#### [ABOUT THIS EXERCISE]
With the pictures left out, print exactly the lines below that run from the one containing "Arginine 76, on" through the one containing "## Mutant 8".

Segment Open

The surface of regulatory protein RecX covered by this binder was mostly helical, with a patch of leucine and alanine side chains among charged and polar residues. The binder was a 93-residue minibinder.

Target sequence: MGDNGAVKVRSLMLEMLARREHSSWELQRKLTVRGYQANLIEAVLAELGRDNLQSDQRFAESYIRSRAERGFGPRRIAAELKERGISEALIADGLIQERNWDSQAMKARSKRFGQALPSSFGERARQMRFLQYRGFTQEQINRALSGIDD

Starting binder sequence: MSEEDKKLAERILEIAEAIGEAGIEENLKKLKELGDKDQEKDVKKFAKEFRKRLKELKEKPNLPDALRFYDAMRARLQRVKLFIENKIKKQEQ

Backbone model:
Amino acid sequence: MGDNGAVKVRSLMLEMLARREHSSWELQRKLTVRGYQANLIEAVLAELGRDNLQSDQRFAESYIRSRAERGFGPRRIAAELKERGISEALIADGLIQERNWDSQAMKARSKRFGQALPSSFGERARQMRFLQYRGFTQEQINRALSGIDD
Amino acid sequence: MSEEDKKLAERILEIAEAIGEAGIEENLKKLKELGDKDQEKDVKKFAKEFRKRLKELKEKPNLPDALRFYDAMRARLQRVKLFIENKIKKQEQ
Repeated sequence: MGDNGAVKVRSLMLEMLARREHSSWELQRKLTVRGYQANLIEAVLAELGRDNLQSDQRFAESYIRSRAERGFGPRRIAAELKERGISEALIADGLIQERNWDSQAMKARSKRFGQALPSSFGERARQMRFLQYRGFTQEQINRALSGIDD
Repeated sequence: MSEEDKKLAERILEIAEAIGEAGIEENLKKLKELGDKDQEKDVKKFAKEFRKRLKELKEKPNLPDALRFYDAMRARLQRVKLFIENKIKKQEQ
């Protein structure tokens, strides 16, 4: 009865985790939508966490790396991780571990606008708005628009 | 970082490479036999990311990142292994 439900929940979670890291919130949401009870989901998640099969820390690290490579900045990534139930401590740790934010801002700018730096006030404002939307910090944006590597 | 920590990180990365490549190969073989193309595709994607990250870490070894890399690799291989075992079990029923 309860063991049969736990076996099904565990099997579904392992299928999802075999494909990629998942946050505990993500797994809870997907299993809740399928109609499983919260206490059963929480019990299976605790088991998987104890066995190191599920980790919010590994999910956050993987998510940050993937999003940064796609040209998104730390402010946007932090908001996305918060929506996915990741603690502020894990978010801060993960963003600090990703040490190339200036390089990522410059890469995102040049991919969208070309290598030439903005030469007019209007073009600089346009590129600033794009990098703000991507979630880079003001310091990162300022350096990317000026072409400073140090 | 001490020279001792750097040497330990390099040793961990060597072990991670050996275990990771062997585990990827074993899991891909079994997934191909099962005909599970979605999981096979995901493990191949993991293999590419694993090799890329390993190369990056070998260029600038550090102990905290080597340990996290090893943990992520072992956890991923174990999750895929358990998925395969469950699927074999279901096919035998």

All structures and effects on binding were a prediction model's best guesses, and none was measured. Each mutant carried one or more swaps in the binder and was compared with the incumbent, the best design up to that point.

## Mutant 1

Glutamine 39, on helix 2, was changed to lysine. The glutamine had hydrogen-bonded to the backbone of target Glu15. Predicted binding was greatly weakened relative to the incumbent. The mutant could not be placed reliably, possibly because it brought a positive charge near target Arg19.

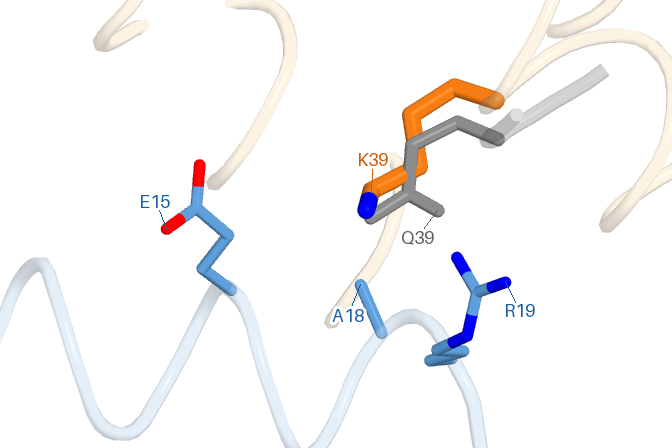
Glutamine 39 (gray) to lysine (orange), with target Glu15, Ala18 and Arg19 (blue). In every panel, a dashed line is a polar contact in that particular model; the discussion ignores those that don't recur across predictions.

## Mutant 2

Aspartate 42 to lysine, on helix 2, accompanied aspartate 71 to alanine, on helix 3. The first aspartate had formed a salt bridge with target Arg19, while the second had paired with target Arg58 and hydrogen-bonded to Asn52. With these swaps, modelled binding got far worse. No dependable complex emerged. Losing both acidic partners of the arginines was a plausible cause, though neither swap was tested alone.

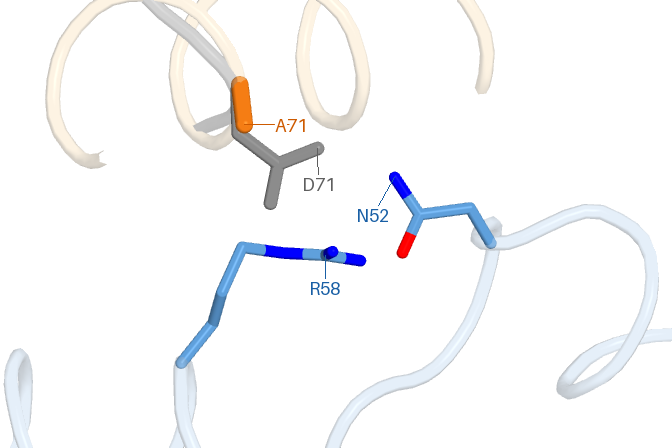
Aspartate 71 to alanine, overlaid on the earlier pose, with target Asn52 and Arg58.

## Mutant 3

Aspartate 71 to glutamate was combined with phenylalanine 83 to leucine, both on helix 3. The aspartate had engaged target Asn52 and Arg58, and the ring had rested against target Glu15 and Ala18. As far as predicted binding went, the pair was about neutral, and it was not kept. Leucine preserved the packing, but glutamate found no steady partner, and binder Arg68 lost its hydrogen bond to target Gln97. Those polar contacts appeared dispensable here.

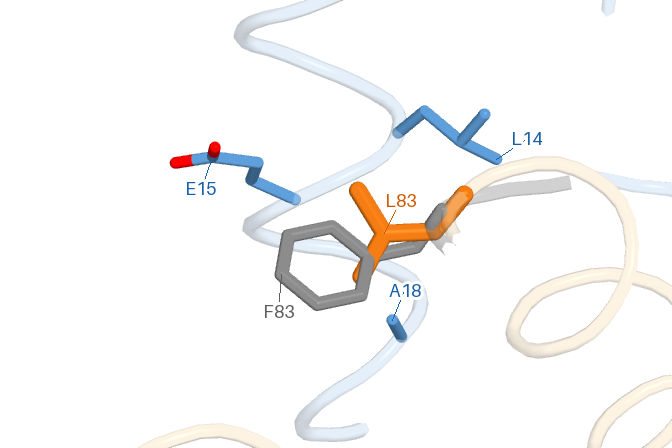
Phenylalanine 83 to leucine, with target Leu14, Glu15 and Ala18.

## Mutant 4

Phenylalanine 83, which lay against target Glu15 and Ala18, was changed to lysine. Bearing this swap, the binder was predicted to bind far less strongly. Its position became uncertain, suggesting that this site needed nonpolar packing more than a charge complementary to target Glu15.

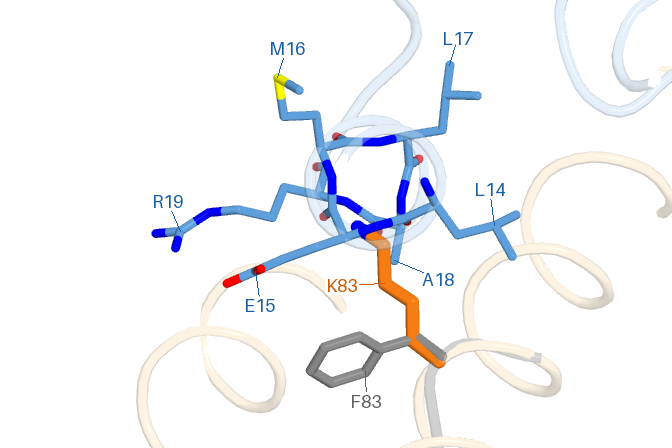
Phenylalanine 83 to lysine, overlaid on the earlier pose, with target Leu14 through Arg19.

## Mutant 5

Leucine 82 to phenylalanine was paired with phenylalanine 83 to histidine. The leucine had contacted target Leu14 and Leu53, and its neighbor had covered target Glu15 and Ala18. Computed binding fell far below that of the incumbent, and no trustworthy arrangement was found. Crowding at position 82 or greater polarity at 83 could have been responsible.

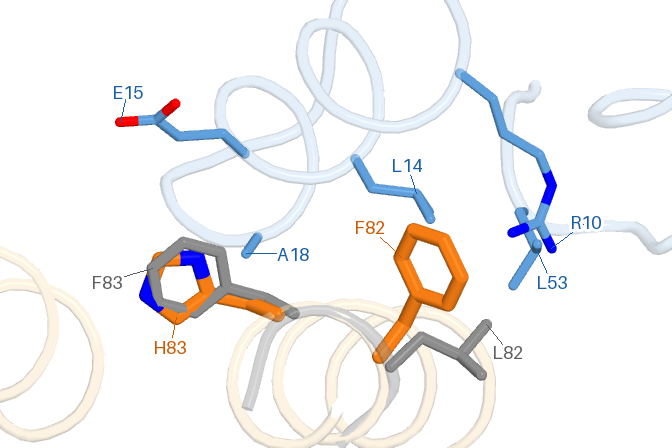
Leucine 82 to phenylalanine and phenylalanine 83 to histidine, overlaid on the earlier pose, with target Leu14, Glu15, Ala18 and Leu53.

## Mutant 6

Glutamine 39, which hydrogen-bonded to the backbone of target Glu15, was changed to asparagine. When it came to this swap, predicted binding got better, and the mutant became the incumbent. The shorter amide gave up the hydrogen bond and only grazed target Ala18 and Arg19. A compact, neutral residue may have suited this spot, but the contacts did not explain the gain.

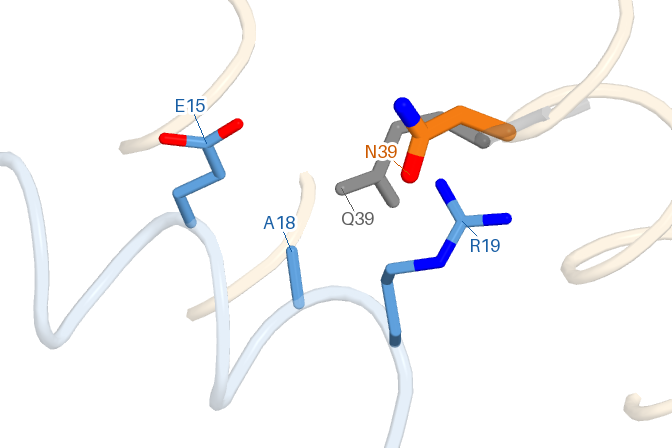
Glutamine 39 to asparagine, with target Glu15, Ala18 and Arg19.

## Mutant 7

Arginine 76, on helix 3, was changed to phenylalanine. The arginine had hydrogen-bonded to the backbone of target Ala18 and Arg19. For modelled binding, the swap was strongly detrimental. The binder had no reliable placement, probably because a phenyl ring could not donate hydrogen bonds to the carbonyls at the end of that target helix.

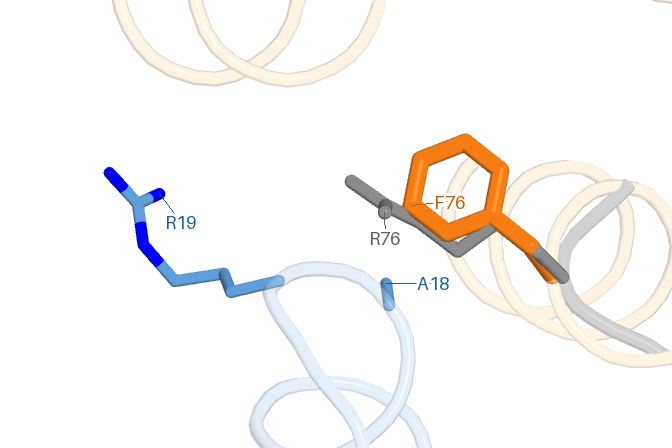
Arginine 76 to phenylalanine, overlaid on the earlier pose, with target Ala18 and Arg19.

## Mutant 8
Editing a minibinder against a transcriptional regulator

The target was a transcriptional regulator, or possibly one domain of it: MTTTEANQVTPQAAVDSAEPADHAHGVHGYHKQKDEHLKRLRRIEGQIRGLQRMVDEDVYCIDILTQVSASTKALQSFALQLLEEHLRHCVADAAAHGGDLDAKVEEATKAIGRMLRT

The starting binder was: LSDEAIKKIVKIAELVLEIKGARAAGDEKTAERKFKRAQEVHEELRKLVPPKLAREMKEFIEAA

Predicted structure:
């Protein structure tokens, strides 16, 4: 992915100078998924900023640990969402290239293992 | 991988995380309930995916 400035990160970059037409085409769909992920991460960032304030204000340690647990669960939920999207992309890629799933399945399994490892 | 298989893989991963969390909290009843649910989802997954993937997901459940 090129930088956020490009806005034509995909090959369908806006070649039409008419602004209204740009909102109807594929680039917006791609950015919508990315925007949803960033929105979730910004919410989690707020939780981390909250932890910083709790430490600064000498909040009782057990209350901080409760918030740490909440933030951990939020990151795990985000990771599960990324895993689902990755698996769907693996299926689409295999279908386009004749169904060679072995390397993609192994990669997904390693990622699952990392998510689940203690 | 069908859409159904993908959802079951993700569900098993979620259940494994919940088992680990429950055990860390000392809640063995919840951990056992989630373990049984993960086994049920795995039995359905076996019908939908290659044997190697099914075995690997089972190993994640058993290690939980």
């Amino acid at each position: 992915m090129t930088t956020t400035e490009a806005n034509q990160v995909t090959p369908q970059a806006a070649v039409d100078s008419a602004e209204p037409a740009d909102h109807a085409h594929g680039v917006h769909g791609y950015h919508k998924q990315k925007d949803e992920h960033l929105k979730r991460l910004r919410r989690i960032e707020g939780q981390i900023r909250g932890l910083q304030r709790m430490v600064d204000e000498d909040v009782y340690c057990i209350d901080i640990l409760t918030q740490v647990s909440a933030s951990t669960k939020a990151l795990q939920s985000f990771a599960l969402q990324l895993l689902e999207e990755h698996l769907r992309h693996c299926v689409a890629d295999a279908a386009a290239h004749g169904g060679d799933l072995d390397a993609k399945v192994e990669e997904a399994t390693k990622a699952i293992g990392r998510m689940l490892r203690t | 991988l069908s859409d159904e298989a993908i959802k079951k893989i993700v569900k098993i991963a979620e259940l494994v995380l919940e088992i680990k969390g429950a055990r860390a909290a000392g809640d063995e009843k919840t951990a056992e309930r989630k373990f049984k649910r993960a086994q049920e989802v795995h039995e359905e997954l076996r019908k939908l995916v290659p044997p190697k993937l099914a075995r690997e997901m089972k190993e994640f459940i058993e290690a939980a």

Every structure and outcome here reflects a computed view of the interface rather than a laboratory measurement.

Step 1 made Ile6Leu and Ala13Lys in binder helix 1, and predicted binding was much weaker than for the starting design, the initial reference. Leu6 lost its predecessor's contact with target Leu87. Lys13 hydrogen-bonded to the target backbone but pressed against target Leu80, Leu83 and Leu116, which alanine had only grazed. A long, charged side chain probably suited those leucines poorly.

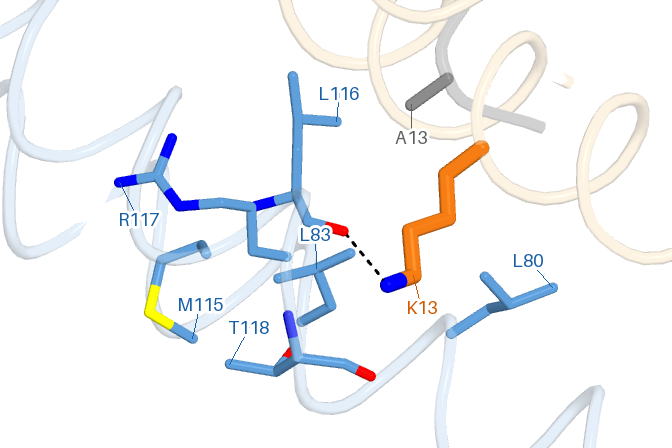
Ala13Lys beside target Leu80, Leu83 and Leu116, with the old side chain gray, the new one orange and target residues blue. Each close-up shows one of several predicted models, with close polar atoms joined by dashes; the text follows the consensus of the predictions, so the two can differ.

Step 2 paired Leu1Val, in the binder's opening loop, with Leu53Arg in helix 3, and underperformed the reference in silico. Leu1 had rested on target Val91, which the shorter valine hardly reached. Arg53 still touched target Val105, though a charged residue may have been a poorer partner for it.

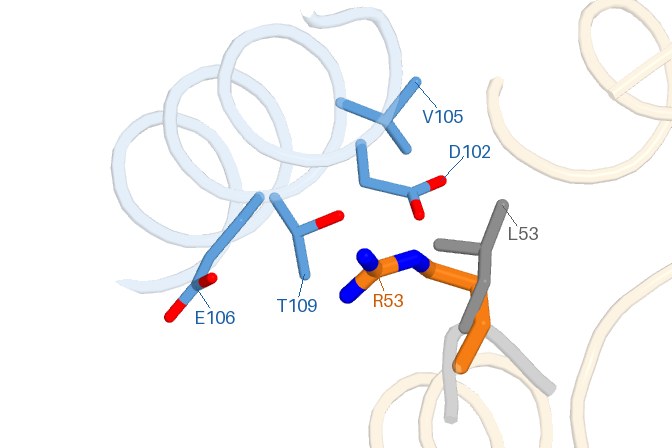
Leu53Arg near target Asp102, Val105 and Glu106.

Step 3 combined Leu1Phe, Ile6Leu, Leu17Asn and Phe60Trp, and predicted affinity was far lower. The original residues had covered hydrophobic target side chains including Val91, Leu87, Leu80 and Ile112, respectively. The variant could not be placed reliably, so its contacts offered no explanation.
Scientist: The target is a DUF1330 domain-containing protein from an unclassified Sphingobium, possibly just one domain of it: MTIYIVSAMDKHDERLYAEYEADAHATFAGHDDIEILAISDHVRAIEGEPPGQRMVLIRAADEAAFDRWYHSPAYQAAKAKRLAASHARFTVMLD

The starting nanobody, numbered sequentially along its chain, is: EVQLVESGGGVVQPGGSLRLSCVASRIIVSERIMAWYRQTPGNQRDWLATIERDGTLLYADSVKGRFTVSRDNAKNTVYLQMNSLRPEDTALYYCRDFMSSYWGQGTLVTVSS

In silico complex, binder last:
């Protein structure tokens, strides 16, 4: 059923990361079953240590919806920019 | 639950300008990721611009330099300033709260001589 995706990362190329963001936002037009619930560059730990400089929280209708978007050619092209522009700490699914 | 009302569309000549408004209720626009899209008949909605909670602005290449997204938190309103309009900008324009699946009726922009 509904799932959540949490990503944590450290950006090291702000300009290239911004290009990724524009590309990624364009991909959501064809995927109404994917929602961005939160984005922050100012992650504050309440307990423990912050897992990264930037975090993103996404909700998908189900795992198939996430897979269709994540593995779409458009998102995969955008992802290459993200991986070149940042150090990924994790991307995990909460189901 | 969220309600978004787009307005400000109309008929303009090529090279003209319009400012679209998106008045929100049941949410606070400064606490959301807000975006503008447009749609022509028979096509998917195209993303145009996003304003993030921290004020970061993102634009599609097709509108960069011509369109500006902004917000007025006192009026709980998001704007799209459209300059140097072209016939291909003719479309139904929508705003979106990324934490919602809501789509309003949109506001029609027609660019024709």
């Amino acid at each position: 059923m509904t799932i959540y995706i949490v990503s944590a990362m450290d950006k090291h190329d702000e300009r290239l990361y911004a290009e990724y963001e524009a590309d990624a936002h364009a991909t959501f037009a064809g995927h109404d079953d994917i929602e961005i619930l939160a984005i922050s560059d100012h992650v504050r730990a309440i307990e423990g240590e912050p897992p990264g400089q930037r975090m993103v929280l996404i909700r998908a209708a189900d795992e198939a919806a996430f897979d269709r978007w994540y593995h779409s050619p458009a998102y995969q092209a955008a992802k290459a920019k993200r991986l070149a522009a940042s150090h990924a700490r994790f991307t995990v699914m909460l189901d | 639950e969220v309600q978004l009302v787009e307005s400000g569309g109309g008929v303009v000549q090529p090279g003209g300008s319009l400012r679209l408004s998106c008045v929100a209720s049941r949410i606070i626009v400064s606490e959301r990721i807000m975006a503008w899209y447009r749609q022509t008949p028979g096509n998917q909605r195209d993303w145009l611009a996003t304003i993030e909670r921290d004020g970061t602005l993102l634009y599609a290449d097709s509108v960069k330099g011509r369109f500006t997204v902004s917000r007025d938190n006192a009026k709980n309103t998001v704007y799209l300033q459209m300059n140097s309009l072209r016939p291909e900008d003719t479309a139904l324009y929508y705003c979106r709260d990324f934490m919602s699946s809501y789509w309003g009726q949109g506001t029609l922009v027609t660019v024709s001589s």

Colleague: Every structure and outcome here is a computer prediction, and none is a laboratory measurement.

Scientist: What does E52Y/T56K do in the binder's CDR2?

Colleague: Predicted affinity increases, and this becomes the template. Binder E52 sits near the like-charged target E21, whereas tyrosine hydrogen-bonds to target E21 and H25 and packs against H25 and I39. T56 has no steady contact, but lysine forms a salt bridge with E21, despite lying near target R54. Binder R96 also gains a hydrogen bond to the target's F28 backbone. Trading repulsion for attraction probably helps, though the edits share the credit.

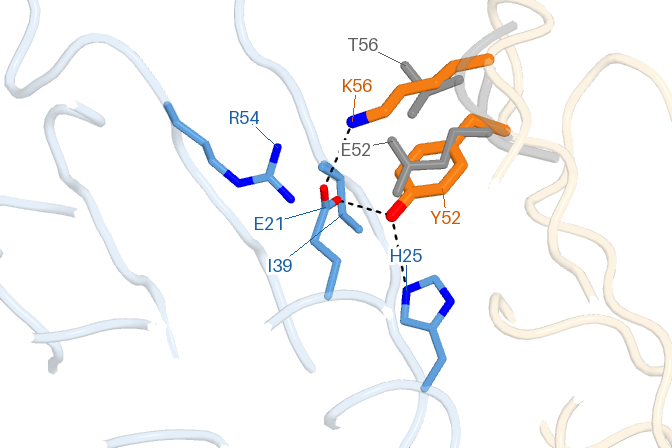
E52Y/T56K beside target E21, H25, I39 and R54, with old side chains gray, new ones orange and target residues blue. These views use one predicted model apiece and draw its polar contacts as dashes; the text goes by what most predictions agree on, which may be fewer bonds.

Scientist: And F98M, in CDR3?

Segment Closed

#### [RESPONSE]
Arginine 76, on helix 3, was changed to phenylalanine. The arginine had hydrogen-bonded to the backbone of target Ala18 and Arg19. For modelled binding, the swap was strongly detrimental. The binder had no reliable placement, probably because a phenyl ring could not donate hydrogen bonds to the carbonyls at the end of that target helix.

Arginine 76 to phenylalanine, overlaid on the earlier pose, with target Ala18 and Arg19.

## Mutant 8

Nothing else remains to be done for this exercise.